À cette dernière question, vue d’ici, je n’ai pas encore de réponse.


Le Cameroun c’est le Cameroun…

mardi 30 mai 2017

Le Cameroun c'est le Cameroun -13-

Une crise d’eurocentrisme peut survenir n’importe quand. Elle vous tombe dessus sans prévenir, un peu comme une crise de palu. Elle attaque sournoisement vos défenses et votre intelligence et vous laisse sur le flanc, hébétée, un peu honteuse peut-être d’avoir succombé. Il m’arrive souvent de rougir intérieurement d’un regard jugeant que je jette sur une personne, une situation. Il m’arrive tout aussi souvent de bégayer une fin de phrase peu convaincante, m’apercevant en cours de route combien la monstruosité occidentalo-centrée que je m’apprêtais à proférer allait être blessante pour mon interlocuteur.

Ce matin, j’avais rendez-vous avec un ami metteur en scène, spécialiste du théâtre pour enfants, afin d’aller assister à son spectacle dans une école primaire de la ville. Après un trajet en taxi digne d’une poursuite dans film d’action américain (nous avions rendez-vous à l’école à 9 h et mon ami est arrivé pour me chercher à 9 h 30. Le taxi avait donc mandat ne pas rajouter du retard au retard, malgré les embouteillages et le chargement hétéroclite de décors et de costumes qui encombrait son coffre, autant dire qu’on se serait crus dans un remake de Mission Impossible), nous parvenons enfin à l’école primaire où doit se dérouler la représentation. Les enfants sont déjà installés devant la scène et trépignent d’impatience.

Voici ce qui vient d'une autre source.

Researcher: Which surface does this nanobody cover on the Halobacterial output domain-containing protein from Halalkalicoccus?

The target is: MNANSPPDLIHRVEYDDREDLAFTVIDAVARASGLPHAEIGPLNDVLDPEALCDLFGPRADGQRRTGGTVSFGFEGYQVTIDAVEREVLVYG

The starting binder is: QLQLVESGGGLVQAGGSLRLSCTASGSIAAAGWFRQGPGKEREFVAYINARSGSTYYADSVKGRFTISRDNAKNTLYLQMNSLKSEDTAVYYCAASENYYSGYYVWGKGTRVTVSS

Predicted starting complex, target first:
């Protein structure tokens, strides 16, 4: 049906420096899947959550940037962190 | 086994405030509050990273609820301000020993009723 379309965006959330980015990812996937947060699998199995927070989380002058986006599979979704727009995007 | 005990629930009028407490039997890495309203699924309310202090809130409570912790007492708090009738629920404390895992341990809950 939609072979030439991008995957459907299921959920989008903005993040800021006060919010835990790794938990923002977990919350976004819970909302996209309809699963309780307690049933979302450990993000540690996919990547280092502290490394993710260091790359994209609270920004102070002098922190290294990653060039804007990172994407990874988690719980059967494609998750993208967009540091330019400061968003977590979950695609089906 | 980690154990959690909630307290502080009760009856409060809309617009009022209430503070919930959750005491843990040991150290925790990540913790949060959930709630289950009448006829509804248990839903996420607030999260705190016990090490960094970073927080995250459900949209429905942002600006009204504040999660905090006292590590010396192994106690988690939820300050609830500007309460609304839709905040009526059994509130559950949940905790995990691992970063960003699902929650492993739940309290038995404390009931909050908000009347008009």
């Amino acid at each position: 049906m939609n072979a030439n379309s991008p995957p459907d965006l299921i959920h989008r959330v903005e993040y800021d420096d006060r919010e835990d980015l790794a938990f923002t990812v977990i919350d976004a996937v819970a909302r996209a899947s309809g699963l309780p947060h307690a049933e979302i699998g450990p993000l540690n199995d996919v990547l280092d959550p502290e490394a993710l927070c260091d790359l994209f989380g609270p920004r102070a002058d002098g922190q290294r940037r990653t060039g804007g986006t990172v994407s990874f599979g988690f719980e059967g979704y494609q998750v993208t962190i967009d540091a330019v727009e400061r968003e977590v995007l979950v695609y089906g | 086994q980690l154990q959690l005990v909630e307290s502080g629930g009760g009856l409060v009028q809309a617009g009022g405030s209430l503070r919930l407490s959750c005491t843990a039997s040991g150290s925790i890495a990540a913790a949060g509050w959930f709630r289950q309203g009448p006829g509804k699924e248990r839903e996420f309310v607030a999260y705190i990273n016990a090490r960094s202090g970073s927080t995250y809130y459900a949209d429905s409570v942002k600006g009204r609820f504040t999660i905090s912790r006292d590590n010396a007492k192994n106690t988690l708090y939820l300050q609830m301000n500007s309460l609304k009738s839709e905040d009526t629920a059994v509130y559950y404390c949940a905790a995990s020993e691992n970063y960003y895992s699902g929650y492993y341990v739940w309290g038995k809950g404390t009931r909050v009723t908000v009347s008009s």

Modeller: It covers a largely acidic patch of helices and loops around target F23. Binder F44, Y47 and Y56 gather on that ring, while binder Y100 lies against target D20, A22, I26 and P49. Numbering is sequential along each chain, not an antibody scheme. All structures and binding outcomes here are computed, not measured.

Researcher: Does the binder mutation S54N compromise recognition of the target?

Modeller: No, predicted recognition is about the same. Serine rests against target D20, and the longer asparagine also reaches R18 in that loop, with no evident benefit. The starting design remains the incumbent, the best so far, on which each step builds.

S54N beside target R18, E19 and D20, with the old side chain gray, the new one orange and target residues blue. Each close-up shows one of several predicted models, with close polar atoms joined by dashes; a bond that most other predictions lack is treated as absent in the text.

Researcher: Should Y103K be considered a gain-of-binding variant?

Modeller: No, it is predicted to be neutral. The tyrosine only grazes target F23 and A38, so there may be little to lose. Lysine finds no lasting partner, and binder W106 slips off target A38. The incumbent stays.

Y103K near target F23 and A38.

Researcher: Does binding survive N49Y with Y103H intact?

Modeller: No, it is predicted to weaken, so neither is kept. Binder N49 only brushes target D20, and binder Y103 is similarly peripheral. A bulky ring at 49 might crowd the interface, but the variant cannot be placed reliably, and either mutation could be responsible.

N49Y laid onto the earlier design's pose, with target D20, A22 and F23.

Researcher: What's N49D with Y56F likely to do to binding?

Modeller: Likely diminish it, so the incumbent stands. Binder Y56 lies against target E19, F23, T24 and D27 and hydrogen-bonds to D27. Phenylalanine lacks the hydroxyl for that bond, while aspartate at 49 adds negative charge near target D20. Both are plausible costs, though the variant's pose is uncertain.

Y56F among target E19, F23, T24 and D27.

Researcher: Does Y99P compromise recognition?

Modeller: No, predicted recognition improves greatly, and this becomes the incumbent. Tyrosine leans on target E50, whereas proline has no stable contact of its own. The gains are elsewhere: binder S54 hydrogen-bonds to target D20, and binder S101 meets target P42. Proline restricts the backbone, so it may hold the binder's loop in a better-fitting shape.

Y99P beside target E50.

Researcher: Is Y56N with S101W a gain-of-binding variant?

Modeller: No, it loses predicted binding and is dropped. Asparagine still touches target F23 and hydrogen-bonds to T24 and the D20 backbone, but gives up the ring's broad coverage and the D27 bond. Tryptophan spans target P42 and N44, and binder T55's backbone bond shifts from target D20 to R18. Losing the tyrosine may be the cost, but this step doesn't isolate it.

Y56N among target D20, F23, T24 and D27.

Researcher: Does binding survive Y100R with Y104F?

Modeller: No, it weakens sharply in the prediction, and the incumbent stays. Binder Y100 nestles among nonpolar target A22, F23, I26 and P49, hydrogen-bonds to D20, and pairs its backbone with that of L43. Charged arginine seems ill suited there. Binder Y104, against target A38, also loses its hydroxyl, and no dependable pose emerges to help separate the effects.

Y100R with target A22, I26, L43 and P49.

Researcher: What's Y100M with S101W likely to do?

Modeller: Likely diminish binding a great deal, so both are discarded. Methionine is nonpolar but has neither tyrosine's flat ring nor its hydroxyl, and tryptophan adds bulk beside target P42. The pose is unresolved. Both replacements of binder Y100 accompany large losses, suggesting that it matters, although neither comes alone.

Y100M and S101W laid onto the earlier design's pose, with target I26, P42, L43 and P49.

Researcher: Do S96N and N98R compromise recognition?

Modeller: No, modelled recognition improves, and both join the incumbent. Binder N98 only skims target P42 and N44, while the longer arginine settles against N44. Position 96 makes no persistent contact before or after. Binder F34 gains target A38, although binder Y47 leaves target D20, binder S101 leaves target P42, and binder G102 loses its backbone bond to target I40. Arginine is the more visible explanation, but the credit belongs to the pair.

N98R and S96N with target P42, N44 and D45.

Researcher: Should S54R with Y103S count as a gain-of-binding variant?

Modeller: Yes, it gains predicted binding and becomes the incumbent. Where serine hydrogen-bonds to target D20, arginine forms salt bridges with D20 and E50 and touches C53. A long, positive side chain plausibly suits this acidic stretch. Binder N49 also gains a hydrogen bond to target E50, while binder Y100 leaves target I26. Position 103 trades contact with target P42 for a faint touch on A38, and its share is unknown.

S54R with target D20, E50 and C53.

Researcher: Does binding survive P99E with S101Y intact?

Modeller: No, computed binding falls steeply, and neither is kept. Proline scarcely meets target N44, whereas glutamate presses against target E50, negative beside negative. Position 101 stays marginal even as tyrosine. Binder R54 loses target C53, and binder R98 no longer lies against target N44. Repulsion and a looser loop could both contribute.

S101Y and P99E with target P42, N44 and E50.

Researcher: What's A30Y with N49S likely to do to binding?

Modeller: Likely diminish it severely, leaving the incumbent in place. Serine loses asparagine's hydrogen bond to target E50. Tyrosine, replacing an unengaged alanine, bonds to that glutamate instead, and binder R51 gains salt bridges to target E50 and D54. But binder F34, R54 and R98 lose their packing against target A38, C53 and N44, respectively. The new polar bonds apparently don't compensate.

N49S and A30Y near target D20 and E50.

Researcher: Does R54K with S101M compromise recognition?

Les deux comédiens du spectacle sont également là, joignant leur impatience à celle des élèves, et mon ami se précipite pour monter le décor et préparer la scène, sous le regard des mômes. 

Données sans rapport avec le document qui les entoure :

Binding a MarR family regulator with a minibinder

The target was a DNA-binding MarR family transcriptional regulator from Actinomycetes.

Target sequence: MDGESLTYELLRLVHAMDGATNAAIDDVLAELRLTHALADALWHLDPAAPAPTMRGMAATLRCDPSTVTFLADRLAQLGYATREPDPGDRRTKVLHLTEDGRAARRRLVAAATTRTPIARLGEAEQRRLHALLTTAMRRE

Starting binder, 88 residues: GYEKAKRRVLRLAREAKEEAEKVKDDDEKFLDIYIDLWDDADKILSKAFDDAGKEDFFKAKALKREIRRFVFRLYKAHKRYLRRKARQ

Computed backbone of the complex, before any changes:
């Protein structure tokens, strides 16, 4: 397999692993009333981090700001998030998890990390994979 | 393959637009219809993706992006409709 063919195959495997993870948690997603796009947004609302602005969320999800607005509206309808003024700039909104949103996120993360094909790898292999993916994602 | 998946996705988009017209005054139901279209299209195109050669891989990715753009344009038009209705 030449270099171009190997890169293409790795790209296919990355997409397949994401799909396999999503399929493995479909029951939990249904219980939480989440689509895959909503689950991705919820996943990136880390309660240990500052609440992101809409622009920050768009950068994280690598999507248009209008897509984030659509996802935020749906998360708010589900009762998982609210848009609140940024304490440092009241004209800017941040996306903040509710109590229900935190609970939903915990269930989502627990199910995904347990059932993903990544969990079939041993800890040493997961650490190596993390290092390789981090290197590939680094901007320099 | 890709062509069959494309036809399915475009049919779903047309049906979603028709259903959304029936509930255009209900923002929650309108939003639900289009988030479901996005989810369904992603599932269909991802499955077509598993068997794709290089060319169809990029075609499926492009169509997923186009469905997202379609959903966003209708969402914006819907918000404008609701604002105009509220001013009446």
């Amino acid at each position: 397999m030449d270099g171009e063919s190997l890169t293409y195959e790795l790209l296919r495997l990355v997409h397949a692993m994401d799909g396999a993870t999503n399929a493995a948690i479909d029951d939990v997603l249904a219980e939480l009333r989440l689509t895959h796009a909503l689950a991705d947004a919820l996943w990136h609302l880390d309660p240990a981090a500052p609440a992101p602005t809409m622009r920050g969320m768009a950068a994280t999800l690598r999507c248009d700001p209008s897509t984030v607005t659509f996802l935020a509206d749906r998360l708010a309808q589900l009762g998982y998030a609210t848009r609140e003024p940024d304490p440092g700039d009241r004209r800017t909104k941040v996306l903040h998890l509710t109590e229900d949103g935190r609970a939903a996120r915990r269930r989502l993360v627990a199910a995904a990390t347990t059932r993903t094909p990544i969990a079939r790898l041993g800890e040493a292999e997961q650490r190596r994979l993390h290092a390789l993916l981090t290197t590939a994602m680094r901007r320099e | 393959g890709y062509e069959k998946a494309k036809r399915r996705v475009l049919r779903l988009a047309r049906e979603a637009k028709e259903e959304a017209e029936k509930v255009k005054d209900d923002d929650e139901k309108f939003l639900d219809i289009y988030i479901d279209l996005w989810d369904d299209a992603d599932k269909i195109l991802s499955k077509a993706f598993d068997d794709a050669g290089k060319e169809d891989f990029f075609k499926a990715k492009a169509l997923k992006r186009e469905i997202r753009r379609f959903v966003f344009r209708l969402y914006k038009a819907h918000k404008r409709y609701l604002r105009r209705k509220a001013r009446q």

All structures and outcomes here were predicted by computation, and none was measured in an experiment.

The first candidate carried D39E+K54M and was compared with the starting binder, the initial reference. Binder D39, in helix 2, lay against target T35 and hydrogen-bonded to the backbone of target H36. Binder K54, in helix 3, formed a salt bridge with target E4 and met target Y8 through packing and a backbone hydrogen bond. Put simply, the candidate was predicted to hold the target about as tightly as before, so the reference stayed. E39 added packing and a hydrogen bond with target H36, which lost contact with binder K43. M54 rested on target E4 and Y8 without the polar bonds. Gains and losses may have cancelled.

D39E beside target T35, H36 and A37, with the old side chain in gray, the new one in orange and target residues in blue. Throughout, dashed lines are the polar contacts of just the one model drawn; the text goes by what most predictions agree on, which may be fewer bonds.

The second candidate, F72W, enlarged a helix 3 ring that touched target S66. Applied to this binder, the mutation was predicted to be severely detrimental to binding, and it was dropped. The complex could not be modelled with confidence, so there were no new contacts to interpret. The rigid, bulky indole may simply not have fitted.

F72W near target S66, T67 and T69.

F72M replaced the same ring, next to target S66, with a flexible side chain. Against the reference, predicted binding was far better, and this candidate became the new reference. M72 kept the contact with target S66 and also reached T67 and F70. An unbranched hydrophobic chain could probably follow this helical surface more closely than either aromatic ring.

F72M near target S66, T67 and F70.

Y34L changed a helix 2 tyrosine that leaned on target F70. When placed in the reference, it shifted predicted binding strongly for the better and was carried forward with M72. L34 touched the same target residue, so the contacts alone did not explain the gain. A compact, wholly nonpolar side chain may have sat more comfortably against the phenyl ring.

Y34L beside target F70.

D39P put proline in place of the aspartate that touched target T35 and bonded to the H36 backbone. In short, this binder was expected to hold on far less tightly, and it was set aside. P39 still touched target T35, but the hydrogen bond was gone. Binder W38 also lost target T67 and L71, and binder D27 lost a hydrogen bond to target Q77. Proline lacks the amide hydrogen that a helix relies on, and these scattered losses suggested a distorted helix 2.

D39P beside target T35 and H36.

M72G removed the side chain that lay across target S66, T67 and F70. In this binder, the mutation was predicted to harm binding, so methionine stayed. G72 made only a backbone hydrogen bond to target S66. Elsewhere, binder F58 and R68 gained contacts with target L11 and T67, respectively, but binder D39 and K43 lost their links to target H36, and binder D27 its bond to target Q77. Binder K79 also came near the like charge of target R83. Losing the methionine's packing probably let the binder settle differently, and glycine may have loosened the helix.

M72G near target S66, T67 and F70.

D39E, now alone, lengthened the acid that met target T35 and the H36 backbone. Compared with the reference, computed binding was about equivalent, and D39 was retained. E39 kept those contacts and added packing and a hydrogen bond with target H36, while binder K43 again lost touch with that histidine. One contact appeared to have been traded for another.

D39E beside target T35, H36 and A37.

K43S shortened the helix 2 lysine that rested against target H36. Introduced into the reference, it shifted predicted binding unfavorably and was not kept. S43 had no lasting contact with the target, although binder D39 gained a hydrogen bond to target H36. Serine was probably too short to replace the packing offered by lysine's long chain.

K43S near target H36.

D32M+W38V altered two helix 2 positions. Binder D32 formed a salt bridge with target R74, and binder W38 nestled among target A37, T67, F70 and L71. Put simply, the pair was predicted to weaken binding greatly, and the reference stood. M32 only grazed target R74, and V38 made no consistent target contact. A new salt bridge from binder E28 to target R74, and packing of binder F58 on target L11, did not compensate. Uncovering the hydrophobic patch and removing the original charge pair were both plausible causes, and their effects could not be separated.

Je m’installe au fond du préau, dans un recoin, et j’observe. Rien de ce qui se déroule devant mes yeux n’est conforme à l’idée préconçue qui se forme dans mon esprit d’occidentale lorsqu’on prononce les mots « école primaire ». Les élèves en uniforme semblent à vue de nez avoir entre 3 et au moins 12 ou 14 ans. L’un d’eux, un garçon, porte une petite fille de moins d’un an dans ses bras. Je m’invente un scénario à base de mère malade et d’aîné chargé de veiller sur la petite dernière. Ou de paternité (vraiment très) précoce, le môme doit avoir à peine 8 ans. Certains enfants mangent, d’autres observent les préparatifs qui ont lieu sur la scène, d’autres encore semblent somnoler sur leur chaise. Au fond du préau, dans un recoin, une partie de football improvisée s’organise, une bouteille en plastique vide servant de ballon.

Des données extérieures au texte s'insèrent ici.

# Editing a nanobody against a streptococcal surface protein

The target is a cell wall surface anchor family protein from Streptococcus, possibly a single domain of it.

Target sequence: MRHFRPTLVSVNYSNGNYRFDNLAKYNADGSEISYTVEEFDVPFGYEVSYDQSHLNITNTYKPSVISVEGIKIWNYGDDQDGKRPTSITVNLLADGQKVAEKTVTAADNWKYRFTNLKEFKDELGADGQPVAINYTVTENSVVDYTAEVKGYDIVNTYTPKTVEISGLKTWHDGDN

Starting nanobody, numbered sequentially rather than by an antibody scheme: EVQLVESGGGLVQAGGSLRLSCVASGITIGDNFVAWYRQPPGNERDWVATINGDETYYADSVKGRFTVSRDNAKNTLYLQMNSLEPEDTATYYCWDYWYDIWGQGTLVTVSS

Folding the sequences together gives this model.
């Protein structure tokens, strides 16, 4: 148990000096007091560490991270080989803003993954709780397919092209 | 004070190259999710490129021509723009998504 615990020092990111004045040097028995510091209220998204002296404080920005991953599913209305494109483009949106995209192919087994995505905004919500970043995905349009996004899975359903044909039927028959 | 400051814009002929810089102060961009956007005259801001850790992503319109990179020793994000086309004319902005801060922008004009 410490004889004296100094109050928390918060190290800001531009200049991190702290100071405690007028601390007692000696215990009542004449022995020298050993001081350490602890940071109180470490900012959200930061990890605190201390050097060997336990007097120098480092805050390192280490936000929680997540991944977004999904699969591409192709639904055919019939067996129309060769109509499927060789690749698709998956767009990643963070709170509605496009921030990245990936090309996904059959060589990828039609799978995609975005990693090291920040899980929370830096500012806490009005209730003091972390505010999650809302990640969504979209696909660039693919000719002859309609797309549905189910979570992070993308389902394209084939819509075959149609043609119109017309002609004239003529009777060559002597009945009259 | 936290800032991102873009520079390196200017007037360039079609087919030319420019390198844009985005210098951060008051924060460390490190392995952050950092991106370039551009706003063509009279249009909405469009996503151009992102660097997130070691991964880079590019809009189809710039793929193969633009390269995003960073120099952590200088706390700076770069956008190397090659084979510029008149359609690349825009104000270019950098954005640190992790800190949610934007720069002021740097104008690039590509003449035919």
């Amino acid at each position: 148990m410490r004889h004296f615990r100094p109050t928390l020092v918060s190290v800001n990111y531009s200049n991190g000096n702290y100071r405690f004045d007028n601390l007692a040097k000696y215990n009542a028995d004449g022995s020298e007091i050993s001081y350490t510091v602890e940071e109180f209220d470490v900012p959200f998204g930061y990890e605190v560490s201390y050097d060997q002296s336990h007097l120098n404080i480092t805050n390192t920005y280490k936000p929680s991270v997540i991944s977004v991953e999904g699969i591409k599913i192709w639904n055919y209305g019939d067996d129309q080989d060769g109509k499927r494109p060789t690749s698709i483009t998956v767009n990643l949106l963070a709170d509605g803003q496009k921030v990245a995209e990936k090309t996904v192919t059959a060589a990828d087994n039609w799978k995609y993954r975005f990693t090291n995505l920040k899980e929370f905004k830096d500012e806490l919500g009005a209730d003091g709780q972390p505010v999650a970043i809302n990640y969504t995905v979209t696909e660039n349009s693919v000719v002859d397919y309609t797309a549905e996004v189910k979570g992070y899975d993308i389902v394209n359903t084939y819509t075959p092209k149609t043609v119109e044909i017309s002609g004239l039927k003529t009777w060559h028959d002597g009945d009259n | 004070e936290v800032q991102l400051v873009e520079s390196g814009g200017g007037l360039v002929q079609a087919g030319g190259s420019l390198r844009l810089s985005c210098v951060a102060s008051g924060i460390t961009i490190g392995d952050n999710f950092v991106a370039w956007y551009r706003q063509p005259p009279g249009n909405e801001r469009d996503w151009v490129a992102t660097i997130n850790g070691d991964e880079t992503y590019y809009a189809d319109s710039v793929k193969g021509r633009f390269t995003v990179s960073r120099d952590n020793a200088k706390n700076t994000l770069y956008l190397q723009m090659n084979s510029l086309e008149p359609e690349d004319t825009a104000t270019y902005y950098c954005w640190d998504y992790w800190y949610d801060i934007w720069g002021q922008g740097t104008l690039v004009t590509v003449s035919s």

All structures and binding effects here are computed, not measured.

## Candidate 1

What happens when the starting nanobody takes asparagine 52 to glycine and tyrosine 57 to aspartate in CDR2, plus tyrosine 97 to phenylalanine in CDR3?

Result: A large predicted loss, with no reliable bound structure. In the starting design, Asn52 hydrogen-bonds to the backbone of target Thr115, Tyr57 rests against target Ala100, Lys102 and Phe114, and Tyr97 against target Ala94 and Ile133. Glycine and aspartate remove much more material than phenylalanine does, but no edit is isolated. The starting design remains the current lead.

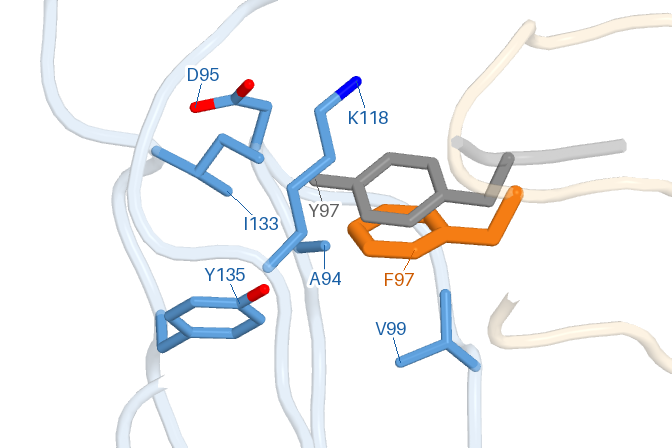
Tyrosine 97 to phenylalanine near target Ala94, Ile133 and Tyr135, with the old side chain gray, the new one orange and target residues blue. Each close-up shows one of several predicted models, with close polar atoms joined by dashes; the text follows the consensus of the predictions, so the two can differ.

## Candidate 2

Les institutrices sont réparties en deux groupes. Elles sont une demi-douzaine pour près de deux cents enfants, ce qui correspond à ce qu’on m’a raconté du surpeuplement des classes qui atteignent facilement soixante à quatre-vingts élèves. Celles du premier groupe sont assises, pianotent sur leurs smartphones ou écoutent de la musique, le casque de leur baladeur sur les oreilles. Celles du deuxième groupe arpentent les rangées de chaises, la chicote à la main.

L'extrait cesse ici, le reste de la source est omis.